The mat racer of claim 1, wherein the functional module is removable from the mat racer.
The mat racer of any previous claim, wherein the mat comprises an opening or receptacle configured to receive the functional module
The mat racer of any previous claim, wherein the functional module is waterproof.
The mat racer of any previous claim, wherein the mat is partially folded or bent such that an end of the mat is raised relative to an interior portion of the mat.
The mat racer of claim 5, wherein the functional module is positioned on the mat in a location between the end and the interior portion of the mat such that the functional module is raised relative to the interior portion.
The mat racer of any previous claim, wherein the functional module comprises one or more of a speaker, an audio recorder, or a camera.
The mat racer of any previous claim, wherein the one or more light sources are sealed within a housing.
The mat racer of claim 1, wherein the one or more light sources are positioned in or on the functional module such that, when turned on, the one or more light sources shine towards the opposing surface.
The mat racer of any of claims 1 to 9, wherein the one or more light sources comprise a plurality of light sources, each light source of the plurality of light sources being a different color.
The mat racer of any of claims 1 to 9, wherein the one or more light sources comprise color-changing or tunable light sources.
The mat racer of any previous claim, wherein the functional module comprises a rechargeable power source coupled to the one or more light sources.

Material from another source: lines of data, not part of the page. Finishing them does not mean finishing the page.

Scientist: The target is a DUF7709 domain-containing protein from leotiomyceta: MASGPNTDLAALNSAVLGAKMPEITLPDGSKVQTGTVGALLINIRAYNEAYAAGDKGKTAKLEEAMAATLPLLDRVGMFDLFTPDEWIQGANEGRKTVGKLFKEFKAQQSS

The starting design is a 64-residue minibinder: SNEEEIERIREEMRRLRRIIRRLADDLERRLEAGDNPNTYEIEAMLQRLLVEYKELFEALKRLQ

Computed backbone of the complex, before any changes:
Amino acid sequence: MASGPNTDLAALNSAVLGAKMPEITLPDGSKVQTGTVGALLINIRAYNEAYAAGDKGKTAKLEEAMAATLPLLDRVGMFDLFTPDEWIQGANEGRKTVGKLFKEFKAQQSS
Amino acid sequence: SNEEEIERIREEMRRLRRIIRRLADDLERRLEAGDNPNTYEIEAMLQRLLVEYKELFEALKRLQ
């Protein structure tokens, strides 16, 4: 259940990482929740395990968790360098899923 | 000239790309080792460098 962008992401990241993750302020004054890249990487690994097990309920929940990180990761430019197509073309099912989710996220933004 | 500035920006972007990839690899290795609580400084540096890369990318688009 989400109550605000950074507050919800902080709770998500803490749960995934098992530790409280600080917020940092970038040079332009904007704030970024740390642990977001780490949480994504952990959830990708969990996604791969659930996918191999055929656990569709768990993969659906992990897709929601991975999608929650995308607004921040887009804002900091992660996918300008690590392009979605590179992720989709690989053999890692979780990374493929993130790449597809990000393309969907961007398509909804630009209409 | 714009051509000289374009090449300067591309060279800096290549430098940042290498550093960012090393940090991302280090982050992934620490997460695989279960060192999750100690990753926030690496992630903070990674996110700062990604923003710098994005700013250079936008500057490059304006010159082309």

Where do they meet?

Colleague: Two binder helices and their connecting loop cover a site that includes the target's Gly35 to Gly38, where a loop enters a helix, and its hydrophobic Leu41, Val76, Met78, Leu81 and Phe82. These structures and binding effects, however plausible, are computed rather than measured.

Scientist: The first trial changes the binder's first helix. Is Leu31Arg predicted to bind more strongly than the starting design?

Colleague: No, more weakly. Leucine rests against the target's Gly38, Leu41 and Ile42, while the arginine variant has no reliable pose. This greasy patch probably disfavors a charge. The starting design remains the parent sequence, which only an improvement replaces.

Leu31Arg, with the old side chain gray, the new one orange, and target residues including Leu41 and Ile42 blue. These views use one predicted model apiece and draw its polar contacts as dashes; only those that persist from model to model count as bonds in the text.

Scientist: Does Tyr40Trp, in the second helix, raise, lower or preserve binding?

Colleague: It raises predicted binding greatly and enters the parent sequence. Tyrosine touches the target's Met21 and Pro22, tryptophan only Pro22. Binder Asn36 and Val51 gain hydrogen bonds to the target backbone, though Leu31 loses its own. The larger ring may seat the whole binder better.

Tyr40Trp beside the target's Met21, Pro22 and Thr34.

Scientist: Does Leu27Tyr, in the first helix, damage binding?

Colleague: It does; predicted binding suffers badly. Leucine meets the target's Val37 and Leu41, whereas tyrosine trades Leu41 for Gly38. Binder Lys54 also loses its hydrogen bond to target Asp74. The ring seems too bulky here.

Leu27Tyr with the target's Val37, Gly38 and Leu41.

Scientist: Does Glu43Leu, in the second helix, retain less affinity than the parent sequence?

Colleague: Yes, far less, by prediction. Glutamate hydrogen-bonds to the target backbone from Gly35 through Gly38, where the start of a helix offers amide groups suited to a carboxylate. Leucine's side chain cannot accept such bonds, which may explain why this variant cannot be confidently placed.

A method of operating a mat racer comprising a mat, one or more handles and a functional module, comprising:
receiving from a controller, control information based on input from a rider of the mat racer to the controller, via a transceiver provided to the functional module;

receiving an activation signal configured to activate the functional module coupled to the mat racer, where the functional module comprises one or more light sources positioned on or in the functional module; and

processing by a processor, upon receipt of the activation signal, instructions stored in a memory to activate the one or more light sources via a light drive configured to drive the one or more light sources based at least in part on the received control information based on input from the rider of the mat racer.